‘Road Map’ Is a Keeper
Former House Speaker Newt Gingrich sits on the Pentagon’s Defense Policy Board along with other neoconservatives, including former CIA Director R. James Woolsey and Reagan-era Assistant Defense Secretary Richard Perle. The board serves as a brain trust for Secretary of Defense Donald H. Rumsfeld and his chief deputies. These include neocons Paul D. Wolfowitz, the deputy secretary of Defense and an architect of Iraq policy, and Undersecretary Douglas J. Feith. If it weren’t for all these links, Gingrich’s incendiary speech Tuesday at the American Enterprise Institute about State Department “appeasement” could be dismissed as bloviation from a failed revolutionary and political has-been.
Republicans, after all, have a long history of complaining about the State Department. In the early 1950s, Sens. Joseph McCarthy, William F. Knowland, William E. Jenner and Patrick McCarran all fulminated about Secretary of State Dean Acheson and what they saw as a lily-livered department that was soft on Red China. The result was a purge in 1953, carried out by Dwight D. Eisenhower’s secretary of State, John Foster Dulles, that reminded Acheson of the worst days of the Red Scare. In the 1970s, Ronald Reagan led denunciations of Henry Kissinger for allegedly selling out on arms control agreements to the Kremlin. Gingrich is only following suit, calling for “transforming” the department.
Gingrich depicts the State Department as riddled with Middle East experts who have a “propensity for appeasing dictators” that is undermining Bush foreign policy. The list of sins could hardly have been more sweeping: State Department bunglers mismanaged the diplomacy leading up to the Iraq war; Secretary of State Colin L. Powell’s planned visit to Damascus, Syria, in May is “ludicrous.” But nothing stirs up the hawks more than the Middle East “road map” that President Bush reluctantly adopted under pressure from British Prime Minister Tony Blair before the Iraq war.
War against Syria, Iran or North Korea may not be in the cards, but neoconservatives inside and outside the administration are pressing to dilute, or even abandon, the road map.
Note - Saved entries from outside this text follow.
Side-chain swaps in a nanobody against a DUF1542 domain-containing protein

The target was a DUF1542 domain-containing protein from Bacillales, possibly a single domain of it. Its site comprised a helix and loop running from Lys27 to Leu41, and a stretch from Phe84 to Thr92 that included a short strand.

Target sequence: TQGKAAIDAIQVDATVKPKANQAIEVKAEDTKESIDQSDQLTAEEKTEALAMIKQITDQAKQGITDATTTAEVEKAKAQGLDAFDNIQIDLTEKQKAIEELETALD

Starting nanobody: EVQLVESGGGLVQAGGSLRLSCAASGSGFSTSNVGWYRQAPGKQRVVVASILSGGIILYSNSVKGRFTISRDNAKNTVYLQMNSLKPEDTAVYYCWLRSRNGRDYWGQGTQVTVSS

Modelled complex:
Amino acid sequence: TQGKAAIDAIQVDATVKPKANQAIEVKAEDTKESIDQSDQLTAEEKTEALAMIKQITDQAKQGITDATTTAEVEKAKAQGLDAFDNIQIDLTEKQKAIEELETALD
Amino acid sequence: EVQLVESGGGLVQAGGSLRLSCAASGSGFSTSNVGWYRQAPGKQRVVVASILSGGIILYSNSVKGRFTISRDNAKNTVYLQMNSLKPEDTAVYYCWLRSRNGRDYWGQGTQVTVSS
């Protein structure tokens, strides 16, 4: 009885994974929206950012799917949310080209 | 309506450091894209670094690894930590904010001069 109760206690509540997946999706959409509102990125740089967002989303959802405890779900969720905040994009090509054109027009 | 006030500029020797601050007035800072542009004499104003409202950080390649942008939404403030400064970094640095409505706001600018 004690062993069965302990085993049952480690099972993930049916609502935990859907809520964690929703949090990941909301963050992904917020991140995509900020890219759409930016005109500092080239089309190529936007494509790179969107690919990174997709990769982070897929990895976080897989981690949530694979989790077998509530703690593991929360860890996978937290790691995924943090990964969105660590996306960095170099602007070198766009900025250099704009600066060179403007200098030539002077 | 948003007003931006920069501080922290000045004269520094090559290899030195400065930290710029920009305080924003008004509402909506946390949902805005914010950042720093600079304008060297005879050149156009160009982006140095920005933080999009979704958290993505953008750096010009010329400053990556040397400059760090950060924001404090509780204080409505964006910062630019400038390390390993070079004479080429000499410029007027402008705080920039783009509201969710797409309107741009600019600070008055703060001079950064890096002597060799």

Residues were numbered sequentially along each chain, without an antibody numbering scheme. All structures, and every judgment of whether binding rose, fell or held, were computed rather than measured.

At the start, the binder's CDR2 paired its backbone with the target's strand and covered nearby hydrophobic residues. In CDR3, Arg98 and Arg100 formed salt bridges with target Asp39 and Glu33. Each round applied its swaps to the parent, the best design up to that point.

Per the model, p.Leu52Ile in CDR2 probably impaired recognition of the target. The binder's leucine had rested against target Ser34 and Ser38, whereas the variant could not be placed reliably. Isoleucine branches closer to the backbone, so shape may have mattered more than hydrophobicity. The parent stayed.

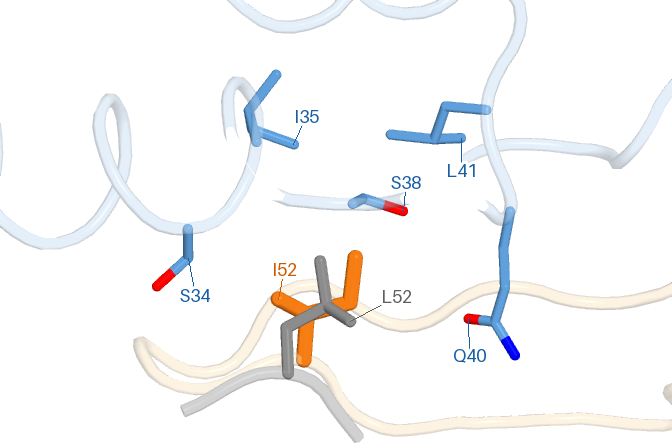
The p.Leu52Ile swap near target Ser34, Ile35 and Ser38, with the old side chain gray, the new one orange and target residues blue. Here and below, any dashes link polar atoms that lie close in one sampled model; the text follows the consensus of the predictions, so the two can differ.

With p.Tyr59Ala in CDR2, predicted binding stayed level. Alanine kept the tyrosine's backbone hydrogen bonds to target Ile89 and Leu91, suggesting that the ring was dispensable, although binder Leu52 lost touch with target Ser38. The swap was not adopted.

Gingrich put the case plainly: Inviting the European Union, Russia and the United Nations to help form a plan for Middle East peace amounts to a “deliberate and systematic effort” by the State Department to undermine Bush’s policies.
So far, the administration shows no sign of capitulating to demands that the U.S. abandon the process or at least trash the road map. If Bush were to budge, however, progress already made would be lost. The road map has already helped promote a more moderate Palestinian leadership headed by Prime Minister-designate Mahmoud Abbas.
That Gingrich’s outlandish comments are attracting serious attention is a sign of how deep the divisions in the administration have become. Bush should end them by saying without equivocation that diplomacy, not military action, will remain his first resort in the Middle East and elsewhere.